With this principle as a guide, the arguments for same-sex marriage fade. Proponents argue that same gender couples deserve the benefits given to marriage partners. They omit the fact that those advantages were specifically given to benefit children from the union. They say gay parents can love a child as well as can heterosexual parents. That is not the point. Many can and do love a child, but he needs the specific love of united biological parents in his home for his best advantage. Some compare same-sex marriage bans to past prejudices against interracial marriage, but interracial marriages give both mother and father to children.
Homosexual marriage-devotees claim that traditional marriage policies interfere with their right to love each other. Marriage is not permission to love another. Love and marriage are not glued together, and they are not synonyms. Two people in love can live together openly in all 50 states. Proponents say divorce has already damaged marriage, suggesting that this in some way invalidates the union of husband and wife. Marriage has been harmed, but should we damage it further? If one hand gets caught in the lawnmower, do you stick the other one in, as well? We need to fix marriage, not dismantle it.

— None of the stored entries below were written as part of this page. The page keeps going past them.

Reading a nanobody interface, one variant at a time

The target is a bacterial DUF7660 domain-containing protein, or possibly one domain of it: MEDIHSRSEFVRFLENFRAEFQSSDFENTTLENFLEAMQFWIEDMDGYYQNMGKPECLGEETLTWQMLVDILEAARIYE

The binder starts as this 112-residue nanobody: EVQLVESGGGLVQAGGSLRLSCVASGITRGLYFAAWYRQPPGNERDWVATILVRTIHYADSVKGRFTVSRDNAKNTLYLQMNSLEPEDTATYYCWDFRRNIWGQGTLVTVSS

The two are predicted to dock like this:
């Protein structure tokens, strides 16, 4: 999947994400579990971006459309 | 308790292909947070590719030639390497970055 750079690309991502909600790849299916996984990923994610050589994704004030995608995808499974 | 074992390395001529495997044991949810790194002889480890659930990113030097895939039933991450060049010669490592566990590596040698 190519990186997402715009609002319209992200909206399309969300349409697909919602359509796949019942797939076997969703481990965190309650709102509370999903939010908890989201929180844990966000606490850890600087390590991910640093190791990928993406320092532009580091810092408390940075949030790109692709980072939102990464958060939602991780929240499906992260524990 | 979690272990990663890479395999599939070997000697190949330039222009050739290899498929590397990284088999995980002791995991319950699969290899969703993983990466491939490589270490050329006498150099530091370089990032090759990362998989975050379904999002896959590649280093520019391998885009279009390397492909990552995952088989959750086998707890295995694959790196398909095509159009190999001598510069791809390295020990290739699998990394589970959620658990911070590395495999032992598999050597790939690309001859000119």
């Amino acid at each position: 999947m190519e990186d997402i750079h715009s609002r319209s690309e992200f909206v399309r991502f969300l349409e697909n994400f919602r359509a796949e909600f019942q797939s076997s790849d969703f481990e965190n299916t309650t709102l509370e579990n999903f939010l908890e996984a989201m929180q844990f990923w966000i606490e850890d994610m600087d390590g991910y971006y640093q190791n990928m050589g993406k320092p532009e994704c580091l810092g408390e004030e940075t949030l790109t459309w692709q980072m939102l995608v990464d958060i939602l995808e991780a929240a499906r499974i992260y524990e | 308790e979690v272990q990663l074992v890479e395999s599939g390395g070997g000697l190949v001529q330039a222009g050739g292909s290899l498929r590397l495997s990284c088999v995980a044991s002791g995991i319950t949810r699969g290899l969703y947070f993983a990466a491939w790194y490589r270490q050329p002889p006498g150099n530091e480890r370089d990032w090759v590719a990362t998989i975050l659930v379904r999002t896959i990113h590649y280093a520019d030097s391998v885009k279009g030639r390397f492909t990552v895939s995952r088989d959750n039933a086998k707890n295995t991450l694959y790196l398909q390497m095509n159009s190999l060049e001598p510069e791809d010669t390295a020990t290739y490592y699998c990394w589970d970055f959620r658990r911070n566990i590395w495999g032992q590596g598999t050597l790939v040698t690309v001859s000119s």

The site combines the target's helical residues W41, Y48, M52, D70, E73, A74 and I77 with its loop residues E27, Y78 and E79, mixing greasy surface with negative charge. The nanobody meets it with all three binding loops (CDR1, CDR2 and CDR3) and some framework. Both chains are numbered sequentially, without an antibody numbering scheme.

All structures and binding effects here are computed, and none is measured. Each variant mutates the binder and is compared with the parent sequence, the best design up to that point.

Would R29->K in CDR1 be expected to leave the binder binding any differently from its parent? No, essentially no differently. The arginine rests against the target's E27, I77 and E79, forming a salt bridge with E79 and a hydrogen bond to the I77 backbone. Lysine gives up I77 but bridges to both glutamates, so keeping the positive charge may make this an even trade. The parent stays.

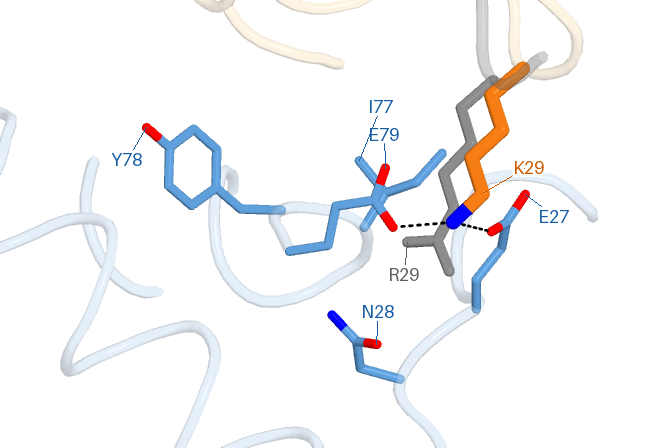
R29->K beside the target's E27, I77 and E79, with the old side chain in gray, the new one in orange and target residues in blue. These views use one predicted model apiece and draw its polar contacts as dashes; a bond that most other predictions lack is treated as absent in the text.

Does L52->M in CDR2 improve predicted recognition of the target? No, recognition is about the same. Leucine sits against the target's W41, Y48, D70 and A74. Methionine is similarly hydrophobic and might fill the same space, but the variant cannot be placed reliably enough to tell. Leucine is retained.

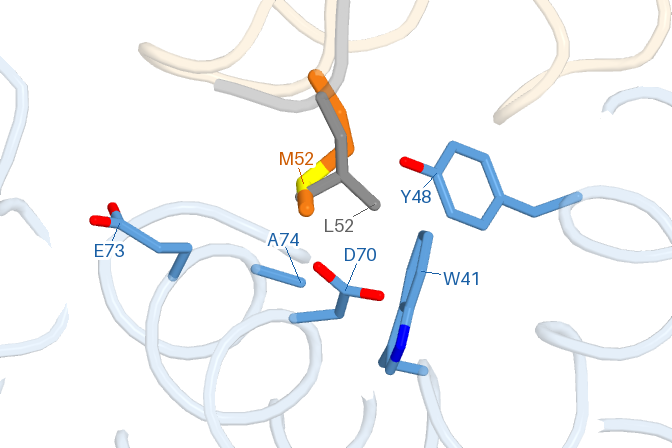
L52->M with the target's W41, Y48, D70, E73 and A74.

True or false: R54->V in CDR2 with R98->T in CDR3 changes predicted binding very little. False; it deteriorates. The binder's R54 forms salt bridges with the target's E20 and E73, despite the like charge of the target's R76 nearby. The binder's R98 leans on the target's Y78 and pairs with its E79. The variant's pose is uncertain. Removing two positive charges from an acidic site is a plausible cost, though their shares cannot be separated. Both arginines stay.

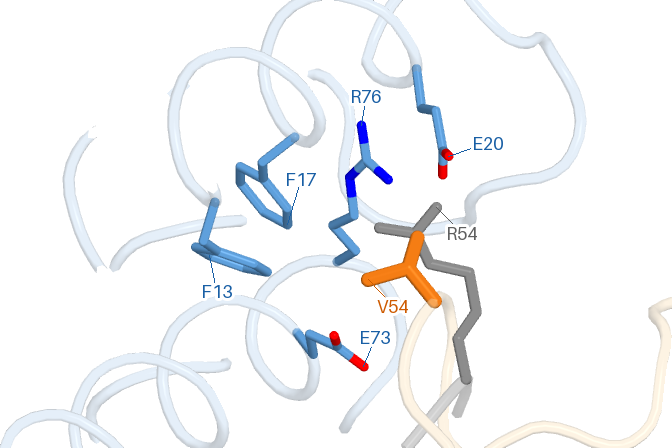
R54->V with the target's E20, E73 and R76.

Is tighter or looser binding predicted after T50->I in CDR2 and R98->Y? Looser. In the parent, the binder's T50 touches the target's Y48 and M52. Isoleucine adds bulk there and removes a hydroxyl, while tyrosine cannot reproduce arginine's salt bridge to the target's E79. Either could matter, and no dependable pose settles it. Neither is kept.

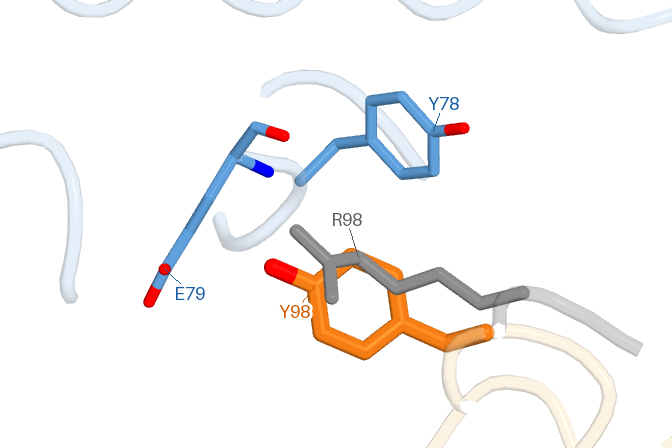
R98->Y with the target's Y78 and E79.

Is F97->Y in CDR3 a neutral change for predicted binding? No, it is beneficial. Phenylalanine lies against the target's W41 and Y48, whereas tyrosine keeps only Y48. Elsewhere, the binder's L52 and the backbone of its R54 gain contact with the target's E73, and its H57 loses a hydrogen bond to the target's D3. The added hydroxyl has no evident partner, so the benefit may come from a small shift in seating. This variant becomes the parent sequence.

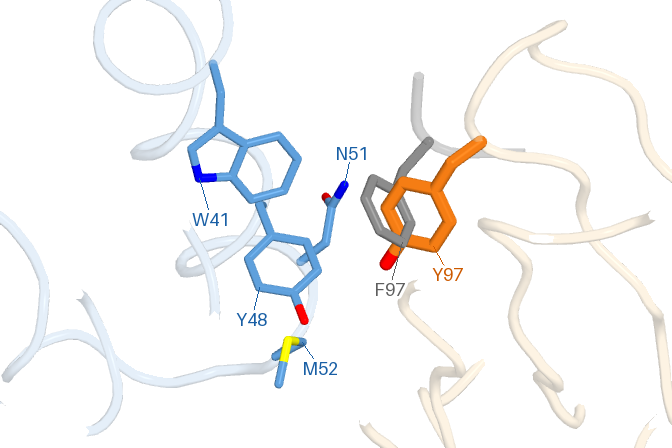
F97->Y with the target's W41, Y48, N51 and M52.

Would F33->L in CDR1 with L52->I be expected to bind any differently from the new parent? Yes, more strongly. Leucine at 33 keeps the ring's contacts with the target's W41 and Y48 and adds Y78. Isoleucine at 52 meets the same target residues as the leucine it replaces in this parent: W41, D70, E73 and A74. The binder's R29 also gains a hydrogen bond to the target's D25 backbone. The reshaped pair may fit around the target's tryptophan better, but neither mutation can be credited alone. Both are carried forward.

Those who innocently buy into the modern marriage rhetoric say their position is the true pro-family stance. Are we acting in the best interest of families if marriage is no longer about children, but is, instead, about adult desires? A true pro-family stance always puts children first, and it never robs a child of one of his parents. Proponents claim that, because some couples cannot or do not have children, the well-being of children is somehow moot. Why? Society sets its standards by the norm, not the exceptions. While every couple may not have children, every child has, and needs, both a father and a mother.
Some think same-gender marriages will not affect traditional families. Mat Staver of Liberty Council points out the fundamental damage from a society which distorts male/female roles to make gender irrelevant, and which declares that children are no longer its priority. We see the chaos of our previous social experiment with no-fault divorce in “The Evolution of Divorce” by W. Bradford Wilcox. After we embraced throw-away marriage, divorce rates skyrocketed from 20 percent to 50 percent, and the number of couples living together outside of marriage increased by 1400 percent in little more than a decade. We now entertain another social experiment of volcanic proportions. Should we force those risks on our children?
Many believe government should get out of marriage. Think again. It is government’s job to create a safe umbrella under which we work and live. Intact, enduring marriages with a father, mother and children have been the foundation of every stable society in world history. It is the duty of government to encourage and protect such families. Marriage is also our best guarantee of the limited government of our Constitution. When families fracture, government steps in with welfare to become the provident “daddy.” Taxes and bureaucracies balloon, and freedoms disappear under government giveaways.
Marriage is between a man and woman who live together, and commit to each other and their offspring. Any other union is not marriage. Is any supposed social benefit touted by the new “equality” worth hurting our children? We must preserve our national culture of marriage between one man and one woman, as father and mother, who raise children in enduring families.